**What to produce**
Within the records below, find the line containing "## Phe41→His". Reproduce it and each line after it exactly, and nothing else.

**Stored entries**
┄┄┄┄┄┄┄┄┄┄
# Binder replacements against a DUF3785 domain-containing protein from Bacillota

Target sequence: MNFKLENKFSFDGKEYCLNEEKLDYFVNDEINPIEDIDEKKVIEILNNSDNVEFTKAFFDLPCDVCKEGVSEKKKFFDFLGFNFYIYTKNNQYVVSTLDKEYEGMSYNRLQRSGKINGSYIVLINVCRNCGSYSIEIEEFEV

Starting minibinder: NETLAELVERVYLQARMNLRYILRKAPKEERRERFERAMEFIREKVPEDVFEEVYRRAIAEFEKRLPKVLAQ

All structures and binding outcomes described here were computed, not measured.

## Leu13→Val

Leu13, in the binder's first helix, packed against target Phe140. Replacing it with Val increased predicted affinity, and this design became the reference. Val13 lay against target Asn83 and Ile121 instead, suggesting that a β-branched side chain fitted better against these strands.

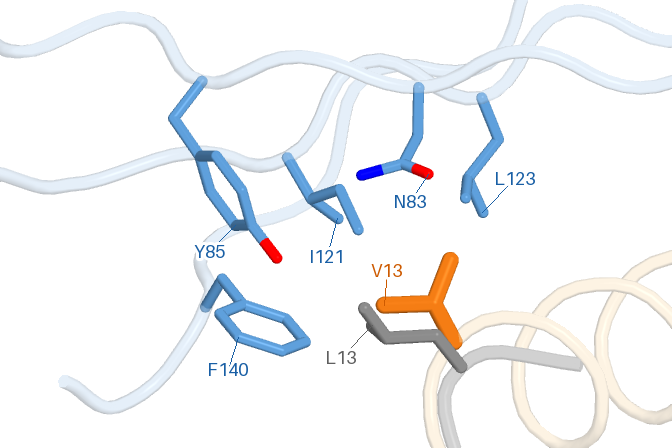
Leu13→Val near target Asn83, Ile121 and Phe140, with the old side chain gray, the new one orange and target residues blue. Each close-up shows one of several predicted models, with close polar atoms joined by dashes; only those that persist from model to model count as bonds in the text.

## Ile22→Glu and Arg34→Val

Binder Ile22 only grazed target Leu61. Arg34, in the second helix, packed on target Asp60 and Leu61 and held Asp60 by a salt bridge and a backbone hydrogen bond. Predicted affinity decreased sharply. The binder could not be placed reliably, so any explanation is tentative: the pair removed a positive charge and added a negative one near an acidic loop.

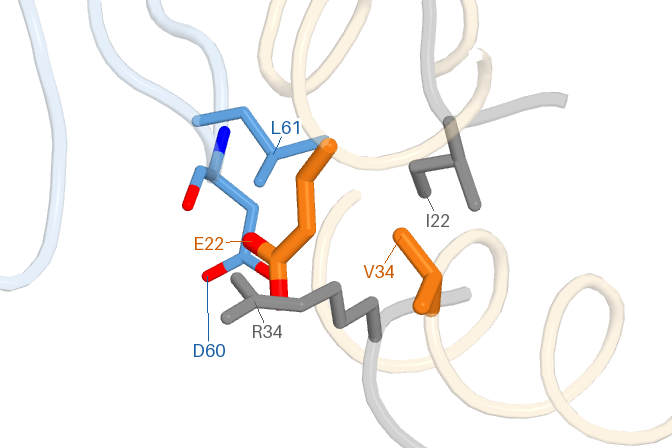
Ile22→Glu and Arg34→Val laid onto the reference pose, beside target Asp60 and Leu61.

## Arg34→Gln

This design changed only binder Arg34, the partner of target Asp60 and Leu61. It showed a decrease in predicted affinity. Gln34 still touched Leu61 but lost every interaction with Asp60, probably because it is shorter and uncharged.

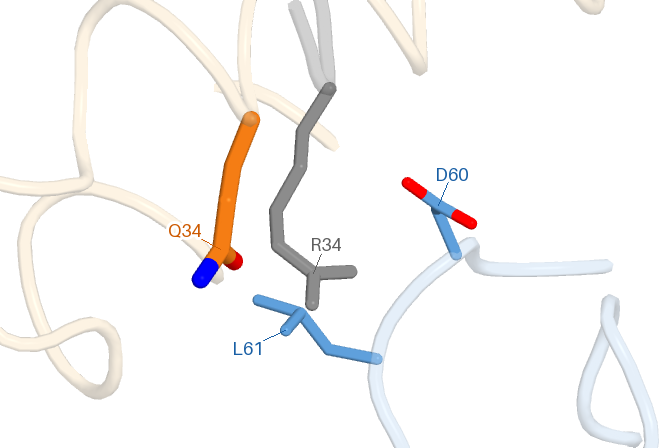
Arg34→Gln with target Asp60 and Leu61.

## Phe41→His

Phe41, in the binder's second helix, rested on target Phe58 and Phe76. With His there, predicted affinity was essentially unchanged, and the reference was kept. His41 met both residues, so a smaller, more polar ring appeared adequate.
┄┄┄┄┄┄┄┄┄┄
**Answer for the task**
## Phe41→His

Phe41, in the binder's second helix, rested on target Phe58 and Phe76. With His there, predicted affinity was essentially unchanged, and the reference was kept. His41 met both residues, so a smaller, more polar ring appeared adequate.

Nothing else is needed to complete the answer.